From the entries that follow, pick out all lines holding "model".

----------------------------------------

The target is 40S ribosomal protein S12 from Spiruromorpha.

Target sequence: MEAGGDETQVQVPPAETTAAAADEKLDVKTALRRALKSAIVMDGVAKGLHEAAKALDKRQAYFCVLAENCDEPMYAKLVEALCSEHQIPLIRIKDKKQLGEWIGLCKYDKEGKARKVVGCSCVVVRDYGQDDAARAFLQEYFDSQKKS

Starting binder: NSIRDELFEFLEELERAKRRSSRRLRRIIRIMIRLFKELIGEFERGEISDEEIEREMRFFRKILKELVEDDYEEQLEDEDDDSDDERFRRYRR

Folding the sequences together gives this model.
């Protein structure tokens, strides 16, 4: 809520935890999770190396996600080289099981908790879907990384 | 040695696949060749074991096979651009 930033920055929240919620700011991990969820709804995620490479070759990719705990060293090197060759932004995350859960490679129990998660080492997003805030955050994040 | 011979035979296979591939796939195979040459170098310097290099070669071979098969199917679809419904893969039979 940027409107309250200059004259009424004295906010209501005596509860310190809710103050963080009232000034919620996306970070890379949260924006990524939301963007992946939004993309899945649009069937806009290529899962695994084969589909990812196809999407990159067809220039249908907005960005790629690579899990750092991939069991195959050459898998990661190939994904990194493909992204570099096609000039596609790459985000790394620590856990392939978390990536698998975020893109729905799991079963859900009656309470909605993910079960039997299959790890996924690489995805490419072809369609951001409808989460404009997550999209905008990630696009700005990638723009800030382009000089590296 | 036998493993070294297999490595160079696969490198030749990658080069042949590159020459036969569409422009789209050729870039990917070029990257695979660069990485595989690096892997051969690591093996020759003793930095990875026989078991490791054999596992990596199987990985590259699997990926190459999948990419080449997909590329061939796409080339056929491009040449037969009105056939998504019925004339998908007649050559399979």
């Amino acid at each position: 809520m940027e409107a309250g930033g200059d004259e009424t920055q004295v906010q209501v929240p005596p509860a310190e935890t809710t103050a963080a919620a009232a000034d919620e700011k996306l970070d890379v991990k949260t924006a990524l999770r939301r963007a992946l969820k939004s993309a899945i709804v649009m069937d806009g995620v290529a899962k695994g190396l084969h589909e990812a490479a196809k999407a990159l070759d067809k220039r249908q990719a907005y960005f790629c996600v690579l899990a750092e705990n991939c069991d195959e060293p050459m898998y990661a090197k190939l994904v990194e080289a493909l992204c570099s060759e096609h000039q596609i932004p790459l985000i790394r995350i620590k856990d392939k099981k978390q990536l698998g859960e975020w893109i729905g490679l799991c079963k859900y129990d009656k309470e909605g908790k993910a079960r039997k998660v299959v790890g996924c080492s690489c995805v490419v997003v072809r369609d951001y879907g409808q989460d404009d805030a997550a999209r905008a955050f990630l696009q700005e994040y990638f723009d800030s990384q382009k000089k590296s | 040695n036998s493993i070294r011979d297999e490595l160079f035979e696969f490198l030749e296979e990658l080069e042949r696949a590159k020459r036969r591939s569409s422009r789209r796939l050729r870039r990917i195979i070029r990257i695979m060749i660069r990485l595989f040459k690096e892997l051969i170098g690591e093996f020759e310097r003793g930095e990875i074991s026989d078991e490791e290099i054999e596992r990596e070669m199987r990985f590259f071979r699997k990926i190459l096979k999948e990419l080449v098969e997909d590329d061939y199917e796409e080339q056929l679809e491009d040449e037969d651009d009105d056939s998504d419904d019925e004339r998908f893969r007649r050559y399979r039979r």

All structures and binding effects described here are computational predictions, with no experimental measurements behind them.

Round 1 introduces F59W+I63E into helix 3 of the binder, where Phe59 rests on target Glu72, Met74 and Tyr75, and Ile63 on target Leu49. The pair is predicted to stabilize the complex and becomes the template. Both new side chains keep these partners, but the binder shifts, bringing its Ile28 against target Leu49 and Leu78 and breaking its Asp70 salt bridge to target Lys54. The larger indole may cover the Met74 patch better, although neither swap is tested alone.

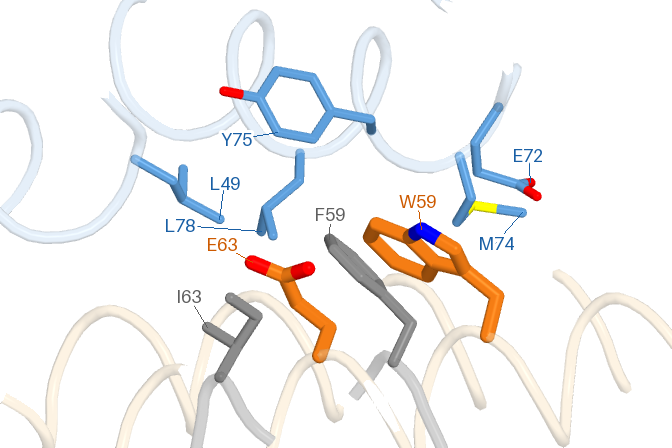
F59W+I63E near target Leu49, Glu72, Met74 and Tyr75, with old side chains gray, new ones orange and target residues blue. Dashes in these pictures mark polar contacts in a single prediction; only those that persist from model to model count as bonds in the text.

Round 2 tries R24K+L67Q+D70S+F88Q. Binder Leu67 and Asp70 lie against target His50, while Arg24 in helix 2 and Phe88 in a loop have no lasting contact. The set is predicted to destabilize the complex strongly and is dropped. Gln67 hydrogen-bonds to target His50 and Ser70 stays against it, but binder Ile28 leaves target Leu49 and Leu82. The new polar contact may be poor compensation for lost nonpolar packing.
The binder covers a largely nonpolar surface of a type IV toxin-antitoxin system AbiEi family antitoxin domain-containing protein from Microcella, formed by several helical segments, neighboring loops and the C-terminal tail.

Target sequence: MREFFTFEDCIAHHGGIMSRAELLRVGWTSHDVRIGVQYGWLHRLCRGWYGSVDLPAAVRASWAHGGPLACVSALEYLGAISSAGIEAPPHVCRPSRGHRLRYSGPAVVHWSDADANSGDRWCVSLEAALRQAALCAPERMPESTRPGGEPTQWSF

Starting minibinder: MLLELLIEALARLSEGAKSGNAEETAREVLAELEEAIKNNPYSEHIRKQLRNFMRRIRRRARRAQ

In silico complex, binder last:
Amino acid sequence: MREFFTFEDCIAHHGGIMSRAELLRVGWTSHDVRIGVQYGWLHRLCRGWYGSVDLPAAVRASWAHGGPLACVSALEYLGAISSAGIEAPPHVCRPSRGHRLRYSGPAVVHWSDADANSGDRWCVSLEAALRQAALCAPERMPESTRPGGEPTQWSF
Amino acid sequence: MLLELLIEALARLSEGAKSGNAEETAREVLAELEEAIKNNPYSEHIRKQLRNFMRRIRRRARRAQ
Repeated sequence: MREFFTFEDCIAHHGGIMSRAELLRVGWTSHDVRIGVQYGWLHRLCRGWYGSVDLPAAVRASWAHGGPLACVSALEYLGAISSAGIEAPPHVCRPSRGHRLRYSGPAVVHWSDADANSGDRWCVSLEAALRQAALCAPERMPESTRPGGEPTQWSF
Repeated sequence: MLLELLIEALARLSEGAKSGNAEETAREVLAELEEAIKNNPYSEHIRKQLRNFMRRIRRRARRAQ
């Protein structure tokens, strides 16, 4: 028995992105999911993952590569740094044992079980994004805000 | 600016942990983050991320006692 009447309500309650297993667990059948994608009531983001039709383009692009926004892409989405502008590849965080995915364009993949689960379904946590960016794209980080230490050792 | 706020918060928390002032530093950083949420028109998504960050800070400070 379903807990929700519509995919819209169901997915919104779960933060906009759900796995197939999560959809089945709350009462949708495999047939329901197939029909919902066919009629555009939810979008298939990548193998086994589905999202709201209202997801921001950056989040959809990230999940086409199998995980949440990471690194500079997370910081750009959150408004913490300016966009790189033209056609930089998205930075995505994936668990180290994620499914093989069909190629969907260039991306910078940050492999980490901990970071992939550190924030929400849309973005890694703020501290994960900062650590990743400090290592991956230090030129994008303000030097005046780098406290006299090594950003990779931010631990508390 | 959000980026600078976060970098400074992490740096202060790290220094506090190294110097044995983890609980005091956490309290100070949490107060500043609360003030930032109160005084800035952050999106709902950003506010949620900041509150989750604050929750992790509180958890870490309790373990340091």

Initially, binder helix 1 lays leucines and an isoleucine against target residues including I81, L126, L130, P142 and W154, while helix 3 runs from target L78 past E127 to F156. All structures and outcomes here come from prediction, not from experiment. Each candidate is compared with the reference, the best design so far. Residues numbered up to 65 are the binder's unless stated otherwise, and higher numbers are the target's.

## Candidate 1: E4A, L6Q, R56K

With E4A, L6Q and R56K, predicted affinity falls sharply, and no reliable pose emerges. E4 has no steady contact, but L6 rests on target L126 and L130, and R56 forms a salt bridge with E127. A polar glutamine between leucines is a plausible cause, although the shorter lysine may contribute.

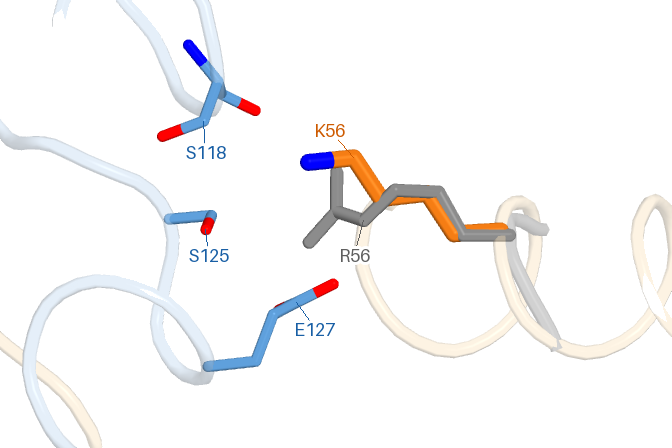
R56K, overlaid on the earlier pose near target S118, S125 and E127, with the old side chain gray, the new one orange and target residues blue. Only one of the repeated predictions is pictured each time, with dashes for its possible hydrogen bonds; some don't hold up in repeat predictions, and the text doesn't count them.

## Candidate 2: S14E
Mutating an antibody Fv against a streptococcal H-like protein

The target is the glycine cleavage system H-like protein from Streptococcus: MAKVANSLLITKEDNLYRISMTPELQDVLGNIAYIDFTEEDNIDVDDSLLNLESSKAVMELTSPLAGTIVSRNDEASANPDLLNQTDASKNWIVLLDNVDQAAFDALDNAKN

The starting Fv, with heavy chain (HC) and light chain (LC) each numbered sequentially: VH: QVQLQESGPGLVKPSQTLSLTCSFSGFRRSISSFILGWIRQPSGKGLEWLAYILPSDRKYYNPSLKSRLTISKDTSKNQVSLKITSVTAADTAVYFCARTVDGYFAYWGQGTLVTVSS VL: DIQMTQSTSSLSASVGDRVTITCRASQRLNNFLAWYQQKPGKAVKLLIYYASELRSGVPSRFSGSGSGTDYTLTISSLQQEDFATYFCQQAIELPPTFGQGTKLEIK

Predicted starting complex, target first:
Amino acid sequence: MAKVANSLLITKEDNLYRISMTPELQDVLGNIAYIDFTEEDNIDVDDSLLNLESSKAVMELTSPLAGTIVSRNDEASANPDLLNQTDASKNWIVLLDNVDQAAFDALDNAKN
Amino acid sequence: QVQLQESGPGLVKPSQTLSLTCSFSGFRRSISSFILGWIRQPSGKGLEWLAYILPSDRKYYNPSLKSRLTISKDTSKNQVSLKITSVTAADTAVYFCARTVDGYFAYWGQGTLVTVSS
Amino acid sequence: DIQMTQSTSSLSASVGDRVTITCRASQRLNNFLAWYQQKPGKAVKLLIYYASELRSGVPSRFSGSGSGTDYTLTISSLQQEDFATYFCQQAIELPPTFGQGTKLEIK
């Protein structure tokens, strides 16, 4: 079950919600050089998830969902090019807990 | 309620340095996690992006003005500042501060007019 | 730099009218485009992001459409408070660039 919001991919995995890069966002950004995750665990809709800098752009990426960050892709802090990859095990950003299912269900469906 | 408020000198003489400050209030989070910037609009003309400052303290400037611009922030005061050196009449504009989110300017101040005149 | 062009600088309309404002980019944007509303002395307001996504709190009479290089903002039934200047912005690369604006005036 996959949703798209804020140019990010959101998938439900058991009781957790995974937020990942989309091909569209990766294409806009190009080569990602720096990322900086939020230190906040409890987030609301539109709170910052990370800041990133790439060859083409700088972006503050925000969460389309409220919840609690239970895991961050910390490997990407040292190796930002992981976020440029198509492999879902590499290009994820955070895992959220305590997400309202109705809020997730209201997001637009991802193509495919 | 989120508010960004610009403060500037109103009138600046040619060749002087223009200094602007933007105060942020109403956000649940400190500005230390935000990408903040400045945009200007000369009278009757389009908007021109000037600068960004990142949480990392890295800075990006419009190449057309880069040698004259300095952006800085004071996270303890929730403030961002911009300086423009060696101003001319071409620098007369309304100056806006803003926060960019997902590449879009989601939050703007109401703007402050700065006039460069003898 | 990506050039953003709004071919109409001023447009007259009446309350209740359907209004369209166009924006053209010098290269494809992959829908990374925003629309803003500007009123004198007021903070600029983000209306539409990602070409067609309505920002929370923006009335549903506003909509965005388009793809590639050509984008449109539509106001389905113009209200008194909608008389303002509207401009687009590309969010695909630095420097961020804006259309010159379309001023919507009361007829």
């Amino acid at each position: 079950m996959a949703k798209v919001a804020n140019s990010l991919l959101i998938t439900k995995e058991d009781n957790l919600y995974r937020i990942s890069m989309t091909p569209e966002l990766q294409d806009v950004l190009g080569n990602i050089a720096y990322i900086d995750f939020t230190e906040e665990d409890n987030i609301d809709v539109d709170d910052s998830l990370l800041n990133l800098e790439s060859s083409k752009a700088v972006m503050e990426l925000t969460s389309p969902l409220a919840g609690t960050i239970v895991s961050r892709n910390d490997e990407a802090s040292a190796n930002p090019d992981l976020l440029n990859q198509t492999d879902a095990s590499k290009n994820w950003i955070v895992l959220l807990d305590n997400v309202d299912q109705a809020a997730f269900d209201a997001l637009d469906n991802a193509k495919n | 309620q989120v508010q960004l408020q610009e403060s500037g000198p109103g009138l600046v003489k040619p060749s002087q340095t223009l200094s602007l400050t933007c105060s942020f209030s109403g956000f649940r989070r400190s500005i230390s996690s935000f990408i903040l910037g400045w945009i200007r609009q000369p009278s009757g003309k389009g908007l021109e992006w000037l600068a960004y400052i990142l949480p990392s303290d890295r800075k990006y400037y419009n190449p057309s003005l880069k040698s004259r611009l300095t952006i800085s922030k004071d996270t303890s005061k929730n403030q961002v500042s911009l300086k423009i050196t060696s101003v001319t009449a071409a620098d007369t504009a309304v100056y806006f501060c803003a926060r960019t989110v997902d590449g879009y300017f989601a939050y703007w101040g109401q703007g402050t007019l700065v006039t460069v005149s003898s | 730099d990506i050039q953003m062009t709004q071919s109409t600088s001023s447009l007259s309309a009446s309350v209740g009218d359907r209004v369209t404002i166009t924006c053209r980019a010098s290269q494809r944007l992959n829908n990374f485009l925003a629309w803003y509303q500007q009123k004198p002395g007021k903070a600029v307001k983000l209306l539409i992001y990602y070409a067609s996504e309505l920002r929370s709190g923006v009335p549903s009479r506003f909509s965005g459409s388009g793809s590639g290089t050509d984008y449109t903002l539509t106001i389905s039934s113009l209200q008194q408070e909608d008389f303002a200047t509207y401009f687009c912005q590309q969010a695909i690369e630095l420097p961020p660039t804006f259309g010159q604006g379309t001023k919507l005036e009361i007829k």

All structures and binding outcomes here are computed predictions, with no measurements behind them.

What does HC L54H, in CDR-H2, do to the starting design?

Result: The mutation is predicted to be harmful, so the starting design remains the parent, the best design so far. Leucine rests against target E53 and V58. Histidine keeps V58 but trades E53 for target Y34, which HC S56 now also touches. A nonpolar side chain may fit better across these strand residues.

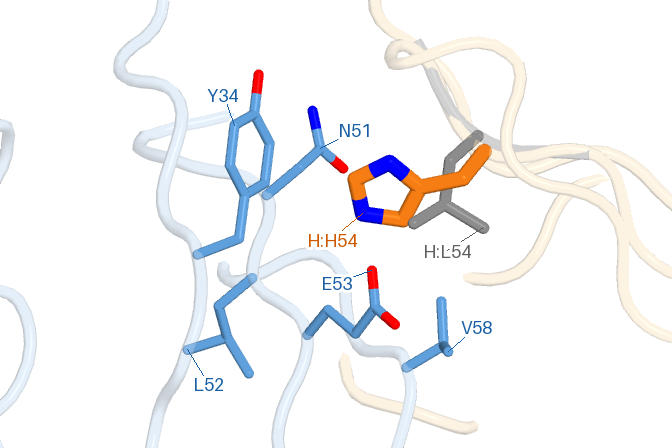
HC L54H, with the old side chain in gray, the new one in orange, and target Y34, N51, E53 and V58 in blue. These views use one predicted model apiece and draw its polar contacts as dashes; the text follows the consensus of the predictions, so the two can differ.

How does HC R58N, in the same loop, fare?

----------------------------------------

▶ [Reply]:
Folding the sequences together gives this model.
F59W+I63E near target Leu49, Glu72, Met74 and Tyr75, with old side chains gray, new ones orange and target residues blue. Dashes in these pictures mark polar contacts in a single prediction; only those that persist from model to model count as bonds in the text.
HC L54H, with the old side chain in gray, the new one in orange, and target Y34, N51, E53 and V58 in blue. These views use one predicted model apiece and draw its polar contacts as dashes; the text follows the consensus of the predictions, so the two can differ.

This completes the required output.